Ella tersenyum dan mengangguk merespon ucapan ibunya. Pun keluarga tak lagi ada yang menanyakan tentang bulan madu antaranya dan Christian. Keluarga tak memaksa, karena Ella yang menjadi istrinya Christian saja sangat mengerti akan posisi Christian yang tengan sibuk. Maka para keluarga diharuskan untuk memahami kondisi yang ada.
Claudia tetap menikmati sarapannya, tanpa memedulikan percakapan yang dia dengar. Namun, Claudia tak menyadari kalau selama dia makan—Christian sedikit mencuri-curi pandang melihgat gadis itu.

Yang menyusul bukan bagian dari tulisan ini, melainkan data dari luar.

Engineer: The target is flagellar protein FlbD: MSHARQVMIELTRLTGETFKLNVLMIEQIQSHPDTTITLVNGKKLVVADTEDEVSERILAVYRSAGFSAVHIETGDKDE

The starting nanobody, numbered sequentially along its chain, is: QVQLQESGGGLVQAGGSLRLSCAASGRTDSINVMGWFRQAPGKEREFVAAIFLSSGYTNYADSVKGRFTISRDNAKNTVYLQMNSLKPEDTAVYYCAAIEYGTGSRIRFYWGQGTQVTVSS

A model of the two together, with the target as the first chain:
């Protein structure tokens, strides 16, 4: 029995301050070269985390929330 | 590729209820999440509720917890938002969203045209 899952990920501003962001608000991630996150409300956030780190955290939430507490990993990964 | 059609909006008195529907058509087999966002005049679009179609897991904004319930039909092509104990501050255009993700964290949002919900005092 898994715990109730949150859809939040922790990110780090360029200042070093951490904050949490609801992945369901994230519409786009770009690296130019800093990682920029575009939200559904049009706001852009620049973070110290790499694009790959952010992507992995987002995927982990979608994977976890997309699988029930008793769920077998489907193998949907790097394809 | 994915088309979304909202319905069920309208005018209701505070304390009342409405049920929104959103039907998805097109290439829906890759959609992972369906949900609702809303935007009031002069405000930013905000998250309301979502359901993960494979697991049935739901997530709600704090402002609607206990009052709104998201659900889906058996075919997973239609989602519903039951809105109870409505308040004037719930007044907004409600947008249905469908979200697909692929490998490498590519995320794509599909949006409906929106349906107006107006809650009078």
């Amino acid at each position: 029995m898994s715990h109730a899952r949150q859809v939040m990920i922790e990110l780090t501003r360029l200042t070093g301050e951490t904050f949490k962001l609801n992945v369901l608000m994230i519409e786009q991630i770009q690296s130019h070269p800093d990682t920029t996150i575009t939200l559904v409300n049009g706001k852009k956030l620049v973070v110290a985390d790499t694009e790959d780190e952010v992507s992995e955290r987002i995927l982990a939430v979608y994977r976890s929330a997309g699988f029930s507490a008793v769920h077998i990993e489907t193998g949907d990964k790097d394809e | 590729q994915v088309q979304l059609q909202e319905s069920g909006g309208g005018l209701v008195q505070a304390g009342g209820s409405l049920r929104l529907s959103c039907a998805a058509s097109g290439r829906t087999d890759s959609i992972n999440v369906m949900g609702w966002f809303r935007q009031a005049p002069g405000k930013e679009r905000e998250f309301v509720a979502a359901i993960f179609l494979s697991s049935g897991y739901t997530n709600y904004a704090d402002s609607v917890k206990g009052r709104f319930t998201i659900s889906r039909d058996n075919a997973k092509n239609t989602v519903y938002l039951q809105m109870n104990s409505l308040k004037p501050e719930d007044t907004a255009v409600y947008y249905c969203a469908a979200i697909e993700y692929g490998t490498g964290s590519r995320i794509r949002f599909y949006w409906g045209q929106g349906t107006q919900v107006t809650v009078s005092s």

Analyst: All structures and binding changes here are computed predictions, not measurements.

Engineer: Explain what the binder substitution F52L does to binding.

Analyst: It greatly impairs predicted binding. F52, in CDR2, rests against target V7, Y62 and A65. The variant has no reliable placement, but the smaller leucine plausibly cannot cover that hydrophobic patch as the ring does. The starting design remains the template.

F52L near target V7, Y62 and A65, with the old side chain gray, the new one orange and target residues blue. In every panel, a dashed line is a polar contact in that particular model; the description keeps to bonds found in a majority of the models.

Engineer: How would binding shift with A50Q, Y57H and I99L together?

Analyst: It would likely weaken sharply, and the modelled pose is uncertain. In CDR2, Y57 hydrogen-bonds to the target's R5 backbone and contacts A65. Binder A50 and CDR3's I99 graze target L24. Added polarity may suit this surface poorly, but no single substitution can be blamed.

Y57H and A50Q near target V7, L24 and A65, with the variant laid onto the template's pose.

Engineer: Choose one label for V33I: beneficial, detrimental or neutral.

“Claudia.” Tadeo—ayah Christian—memanggil Claudia.
Claudia mengalihkan pandangannya, menatap Tadeo. “Iya, Paman?” jawabnya sopan.
“Paman dengar kau kuliah mengambil jurusan Interior Design?” ujar Tadeo bertanya memastikan.
Claudia mengangguk sopan. “Iya, Paman. Aku mengambil jurusan Interior Design.”
“Kapan kau lulus, Claudia?” tanya Tadeo lagi memastikan.
“Tahun ini adalah tahun terakhirku, Paman,” jawab Claudia sopan.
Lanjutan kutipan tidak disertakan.